EXERCISE PROMPT:
If an entry contains a picture, omit that picture and transcribe everything else exactly.

SUPPLIED RECORDS:
::::::::
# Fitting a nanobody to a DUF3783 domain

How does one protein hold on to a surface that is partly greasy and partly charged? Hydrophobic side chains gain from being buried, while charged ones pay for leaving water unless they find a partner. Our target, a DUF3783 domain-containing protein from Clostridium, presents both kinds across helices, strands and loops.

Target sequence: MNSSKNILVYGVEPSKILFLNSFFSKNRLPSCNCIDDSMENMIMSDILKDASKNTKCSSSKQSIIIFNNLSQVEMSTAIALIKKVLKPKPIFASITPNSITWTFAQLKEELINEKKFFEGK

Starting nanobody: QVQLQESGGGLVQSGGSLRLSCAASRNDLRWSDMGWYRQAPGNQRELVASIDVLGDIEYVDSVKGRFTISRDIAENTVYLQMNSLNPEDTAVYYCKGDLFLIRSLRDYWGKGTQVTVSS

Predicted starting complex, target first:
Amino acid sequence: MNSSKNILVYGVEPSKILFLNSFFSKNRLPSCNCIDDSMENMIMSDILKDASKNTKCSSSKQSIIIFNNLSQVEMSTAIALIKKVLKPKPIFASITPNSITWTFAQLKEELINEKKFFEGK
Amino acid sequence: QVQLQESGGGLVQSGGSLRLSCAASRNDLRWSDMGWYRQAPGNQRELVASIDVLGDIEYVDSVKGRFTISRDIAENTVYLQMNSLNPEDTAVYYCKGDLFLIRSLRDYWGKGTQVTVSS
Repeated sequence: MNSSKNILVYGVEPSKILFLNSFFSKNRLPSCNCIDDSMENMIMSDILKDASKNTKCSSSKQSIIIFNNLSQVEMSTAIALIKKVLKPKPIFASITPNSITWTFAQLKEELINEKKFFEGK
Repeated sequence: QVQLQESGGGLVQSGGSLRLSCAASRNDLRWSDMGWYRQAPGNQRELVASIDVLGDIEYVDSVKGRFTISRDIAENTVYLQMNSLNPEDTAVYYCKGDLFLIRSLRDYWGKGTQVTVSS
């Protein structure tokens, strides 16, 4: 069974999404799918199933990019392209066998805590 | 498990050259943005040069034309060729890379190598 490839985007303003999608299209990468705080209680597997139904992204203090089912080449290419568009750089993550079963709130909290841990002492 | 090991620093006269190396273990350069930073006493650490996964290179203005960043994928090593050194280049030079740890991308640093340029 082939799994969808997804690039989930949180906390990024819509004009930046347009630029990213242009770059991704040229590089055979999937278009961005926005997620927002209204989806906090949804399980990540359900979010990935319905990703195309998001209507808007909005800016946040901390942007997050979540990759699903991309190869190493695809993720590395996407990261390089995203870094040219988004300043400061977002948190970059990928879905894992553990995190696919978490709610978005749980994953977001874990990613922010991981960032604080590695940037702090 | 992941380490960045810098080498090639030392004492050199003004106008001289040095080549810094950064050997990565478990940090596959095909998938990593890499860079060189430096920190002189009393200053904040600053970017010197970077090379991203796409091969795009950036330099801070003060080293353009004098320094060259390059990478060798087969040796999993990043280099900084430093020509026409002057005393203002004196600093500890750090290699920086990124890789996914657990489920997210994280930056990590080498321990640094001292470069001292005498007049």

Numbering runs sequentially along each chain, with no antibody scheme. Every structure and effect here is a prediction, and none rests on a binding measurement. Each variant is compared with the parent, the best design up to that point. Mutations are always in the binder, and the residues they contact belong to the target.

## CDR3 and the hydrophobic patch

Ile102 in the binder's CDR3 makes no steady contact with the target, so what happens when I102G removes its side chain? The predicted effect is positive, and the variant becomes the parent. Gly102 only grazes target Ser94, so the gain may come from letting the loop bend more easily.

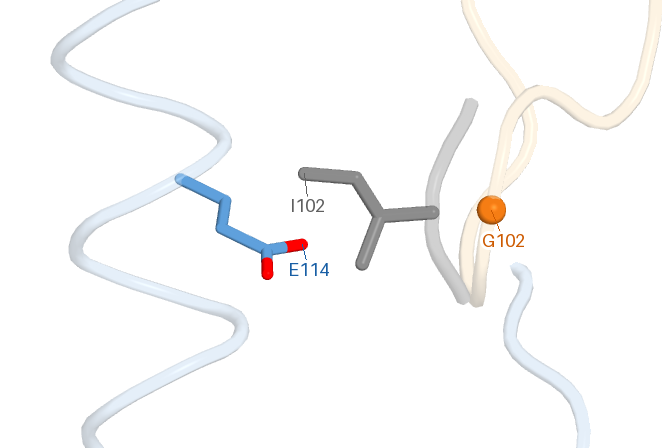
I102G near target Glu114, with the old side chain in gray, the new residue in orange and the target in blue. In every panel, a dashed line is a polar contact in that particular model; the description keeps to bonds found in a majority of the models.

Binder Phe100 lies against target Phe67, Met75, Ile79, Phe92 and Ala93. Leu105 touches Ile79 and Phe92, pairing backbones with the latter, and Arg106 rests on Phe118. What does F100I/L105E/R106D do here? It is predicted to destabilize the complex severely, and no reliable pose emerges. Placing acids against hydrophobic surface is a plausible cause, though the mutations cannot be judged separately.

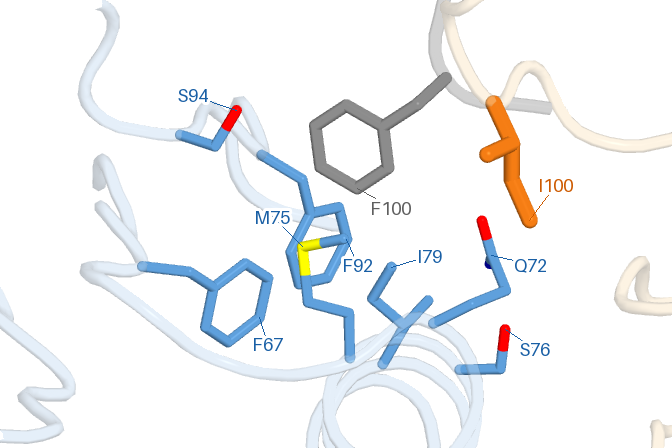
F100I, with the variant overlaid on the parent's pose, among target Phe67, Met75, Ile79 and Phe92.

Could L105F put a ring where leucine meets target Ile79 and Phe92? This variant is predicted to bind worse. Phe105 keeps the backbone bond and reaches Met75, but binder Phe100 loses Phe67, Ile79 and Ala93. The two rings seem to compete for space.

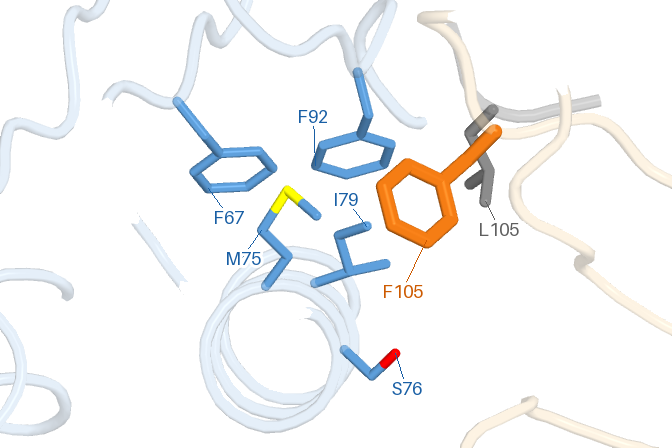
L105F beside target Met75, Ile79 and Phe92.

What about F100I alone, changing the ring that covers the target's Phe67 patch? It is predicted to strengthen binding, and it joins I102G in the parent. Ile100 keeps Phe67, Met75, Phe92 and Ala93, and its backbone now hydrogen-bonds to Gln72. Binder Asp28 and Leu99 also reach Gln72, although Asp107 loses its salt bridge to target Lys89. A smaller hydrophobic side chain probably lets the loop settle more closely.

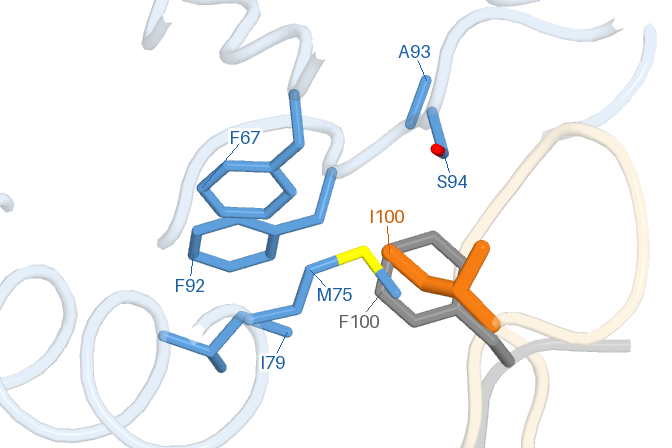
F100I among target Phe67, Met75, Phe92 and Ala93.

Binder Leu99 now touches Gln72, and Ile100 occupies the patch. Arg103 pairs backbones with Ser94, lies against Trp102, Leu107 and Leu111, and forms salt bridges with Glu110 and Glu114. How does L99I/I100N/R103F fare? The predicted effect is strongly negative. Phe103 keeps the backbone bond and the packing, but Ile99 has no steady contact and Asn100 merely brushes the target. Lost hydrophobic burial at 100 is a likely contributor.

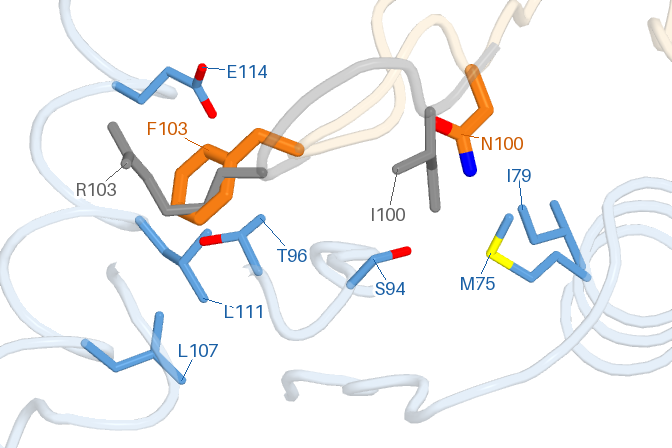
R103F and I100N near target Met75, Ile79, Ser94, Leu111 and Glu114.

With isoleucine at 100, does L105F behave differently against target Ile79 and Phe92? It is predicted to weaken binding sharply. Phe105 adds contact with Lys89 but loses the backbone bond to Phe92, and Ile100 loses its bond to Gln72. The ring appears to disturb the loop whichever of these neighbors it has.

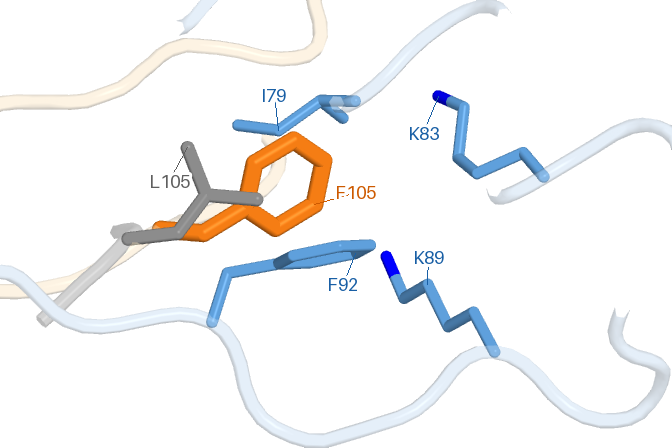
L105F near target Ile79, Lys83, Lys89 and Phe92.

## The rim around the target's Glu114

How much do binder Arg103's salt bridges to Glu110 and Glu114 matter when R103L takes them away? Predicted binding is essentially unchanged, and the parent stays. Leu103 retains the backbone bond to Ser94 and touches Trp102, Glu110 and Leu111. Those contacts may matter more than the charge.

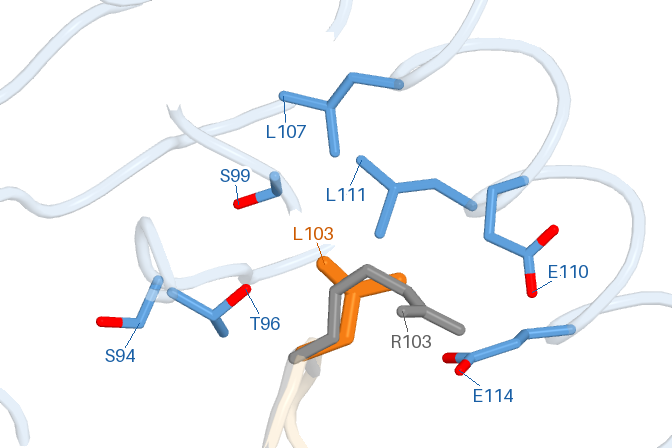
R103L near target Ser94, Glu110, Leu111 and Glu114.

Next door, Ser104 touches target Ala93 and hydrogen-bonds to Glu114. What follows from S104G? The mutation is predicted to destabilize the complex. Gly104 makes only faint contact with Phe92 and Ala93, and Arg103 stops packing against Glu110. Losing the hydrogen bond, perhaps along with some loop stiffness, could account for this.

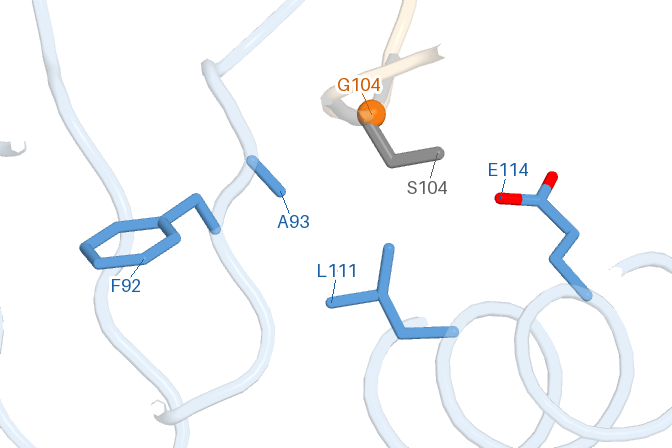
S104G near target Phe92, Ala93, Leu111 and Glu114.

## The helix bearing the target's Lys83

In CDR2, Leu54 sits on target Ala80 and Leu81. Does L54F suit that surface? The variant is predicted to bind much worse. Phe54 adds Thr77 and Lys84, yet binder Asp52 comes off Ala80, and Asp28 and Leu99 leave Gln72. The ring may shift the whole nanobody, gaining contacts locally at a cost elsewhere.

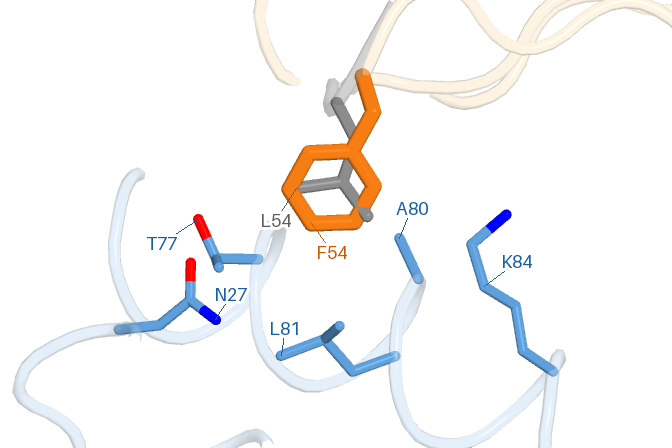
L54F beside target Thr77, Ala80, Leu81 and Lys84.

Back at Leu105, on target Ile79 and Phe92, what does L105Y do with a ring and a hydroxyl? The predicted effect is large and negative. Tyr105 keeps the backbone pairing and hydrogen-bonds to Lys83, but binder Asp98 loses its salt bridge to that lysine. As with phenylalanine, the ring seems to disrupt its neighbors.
::::::::
ANSWER SECTION:
# Fitting a nanobody to a DUF3783 domain

How does one protein hold on to a surface that is partly greasy and partly charged? Hydrophobic side chains gain from being buried, while charged ones pay for leaving water unless they find a partner. Our target, a DUF3783 domain-containing protein from Clostridium, presents both kinds across helices, strands and loops.

Target sequence: MNSSKNILVYGVEPSKILFLNSFFSKNRLPSCNCIDDSMENMIMSDILKDASKNTKCSSSKQSIIIFNNLSQVEMSTAIALIKKVLKPKPIFASITPNSITWTFAQLKEELINEKKFFEGK

Starting nanobody: QVQLQESGGGLVQSGGSLRLSCAASRNDLRWSDMGWYRQAPGNQRELVASIDVLGDIEYVDSVKGRFTISRDIAENTVYLQMNSLNPEDTAVYYCKGDLFLIRSLRDYWGKGTQVTVSS

Predicted starting complex, target first:
Amino acid sequence: MNSSKNILVYGVEPSKILFLNSFFSKNRLPSCNCIDDSMENMIMSDILKDASKNTKCSSSKQSIIIFNNLSQVEMSTAIALIKKVLKPKPIFASITPNSITWTFAQLKEELINEKKFFEGK
Amino acid sequence: QVQLQESGGGLVQSGGSLRLSCAASRNDLRWSDMGWYRQAPGNQRELVASIDVLGDIEYVDSVKGRFTISRDIAENTVYLQMNSLNPEDTAVYYCKGDLFLIRSLRDYWGKGTQVTVSS
Repeated sequence: MNSSKNILVYGVEPSKILFLNSFFSKNRLPSCNCIDDSMENMIMSDILKDASKNTKCSSSKQSIIIFNNLSQVEMSTAIALIKKVLKPKPIFASITPNSITWTFAQLKEELINEKKFFEGK
Repeated sequence: QVQLQESGGGLVQSGGSLRLSCAASRNDLRWSDMGWYRQAPGNQRELVASIDVLGDIEYVDSVKGRFTISRDIAENTVYLQMNSLNPEDTAVYYCKGDLFLIRSLRDYWGKGTQVTVSS
């Protein structure tokens, strides 16, 4: 069974999404799918199933990019392209066998805590 | 498990050259943005040069034309060729890379190598 490839985007303003999608299209990468705080209680597997139904992204203090089912080449290419568009750089993550079963709130909290841990002492 | 090991620093006269190396273990350069930073006493650490996964290179203005960043994928090593050194280049030079740890991308640093340029 082939799994969808997804690039989930949180906390990024819509004009930046347009630029990213242009770059991704040229590089055979999937278009961005926005997620927002209204989806906090949804399980990540359900979010990935319905990703195309998001209507808007909005800016946040901390942007997050979540990759699903991309190869190493695809993720590395996407990261390089995203870094040219988004300043400061977002948190970059990928879905894992553990995190696919978490709610978005749980994953977001874990990613922010991981960032604080590695940037702090 | 992941380490960045810098080498090639030392004492050199003004106008001289040095080549810094950064050997990565478990940090596959095909998938990593890499860079060189430096920190002189009393200053904040600053970017010197970077090379991203796409091969795009950036330099801070003060080293353009004098320094060259390059990478060798087969040796999993990043280099900084430093020509026409002057005393203002004196600093500890750090290699920086990124890789996914657990489920997210994280930056990590080498321990640094001292470069001292005498007049």

Numbering runs sequentially along each chain, with no antibody scheme. Every structure and effect here is a prediction, and none rests on a binding measurement. Each variant is compared with the parent, the best design up to that point. Mutations are always in the binder, and the residues they contact belong to the target.

## CDR3 and the hydrophobic patch

Ile102 in the binder's CDR3 makes no steady contact with the target, so what happens when I102G removes its side chain? The predicted effect is positive, and the variant becomes the parent. Gly102 only grazes target Ser94, so the gain may come from letting the loop bend more easily.

I102G near target Glu114, with the old side chain in gray, the new residue in orange and the target in blue. In every panel, a dashed line is a polar contact in that particular model; the description keeps to bonds found in a majority of the models.

Binder Phe100 lies against target Phe67, Met75, Ile79, Phe92 and Ala93. Leu105 touches Ile79 and Phe92, pairing backbones with the latter, and Arg106 rests on Phe118. What does F100I/L105E/R106D do here? It is predicted to destabilize the complex severely, and no reliable pose emerges. Placing acids against hydrophobic surface is a plausible cause, though the mutations cannot be judged separately.

F100I, with the variant overlaid on the parent's pose, among target Phe67, Met75, Ile79 and Phe92.

Could L105F put a ring where leucine meets target Ile79 and Phe92? This variant is predicted to bind worse. Phe105 keeps the backbone bond and reaches Met75, but binder Phe100 loses Phe67, Ile79 and Ala93. The two rings seem to compete for space.

L105F beside target Met75, Ile79 and Phe92.

What about F100I alone, changing the ring that covers the target's Phe67 patch? It is predicted to strengthen binding, and it joins I102G in the parent. Ile100 keeps Phe67, Met75, Phe92 and Ala93, and its backbone now hydrogen-bonds to Gln72. Binder Asp28 and Leu99 also reach Gln72, although Asp107 loses its salt bridge to target Lys89. A smaller hydrophobic side chain probably lets the loop settle more closely.

F100I among target Phe67, Met75, Phe92 and Ala93.

Binder Leu99 now touches Gln72, and Ile100 occupies the patch. Arg103 pairs backbones with Ser94, lies against Trp102, Leu107 and Leu111, and forms salt bridges with Glu110 and Glu114. How does L99I/I100N/R103F fare? The predicted effect is strongly negative. Phe103 keeps the backbone bond and the packing, but Ile99 has no steady contact and Asn100 merely brushes the target. Lost hydrophobic burial at 100 is a likely contributor.

R103F and I100N near target Met75, Ile79, Ser94, Leu111 and Glu114.

With isoleucine at 100, does L105F behave differently against target Ile79 and Phe92? It is predicted to weaken binding sharply. Phe105 adds contact with Lys89 but loses the backbone bond to Phe92, and Ile100 loses its bond to Gln72. The ring appears to disturb the loop whichever of these neighbors it has.

L105F near target Ile79, Lys83, Lys89 and Phe92.

## The rim around the target's Glu114

How much do binder Arg103's salt bridges to Glu110 and Glu114 matter when R103L takes them away? Predicted binding is essentially unchanged, and the parent stays. Leu103 retains the backbone bond to Ser94 and touches Trp102, Glu110 and Leu111. Those contacts may matter more than the charge.

R103L near target Ser94, Glu110, Leu111 and Glu114.

Next door, Ser104 touches target Ala93 and hydrogen-bonds to Glu114. What follows from S104G? The mutation is predicted to destabilize the complex. Gly104 makes only faint contact with Phe92 and Ala93, and Arg103 stops packing against Glu110. Losing the hydrogen bond, perhaps along with some loop stiffness, could account for this.

S104G near target Phe92, Ala93, Leu111 and Glu114.

## The helix bearing the target's Lys83

In CDR2, Leu54 sits on target Ala80 and Leu81. Does L54F suit that surface? The variant is predicted to bind much worse. Phe54 adds Thr77 and Lys84, yet binder Asp52 comes off Ala80, and Asp28 and Leu99 leave Gln72. The ring may shift the whole nanobody, gaining contacts locally at a cost elsewhere.

L54F beside target Thr77, Ala80, Leu81 and Lys84.

Back at Leu105, on target Ile79 and Phe92, what does L105Y do with a ring and a hydroxyl? The predicted effect is large and negative. Tyr105 keeps the backbone pairing and hydrogen-bonds to Lys83, but binder Asp98 loses its salt bridge to that lysine. As with phenylalanine, the ring seems to disrupt its neighbors.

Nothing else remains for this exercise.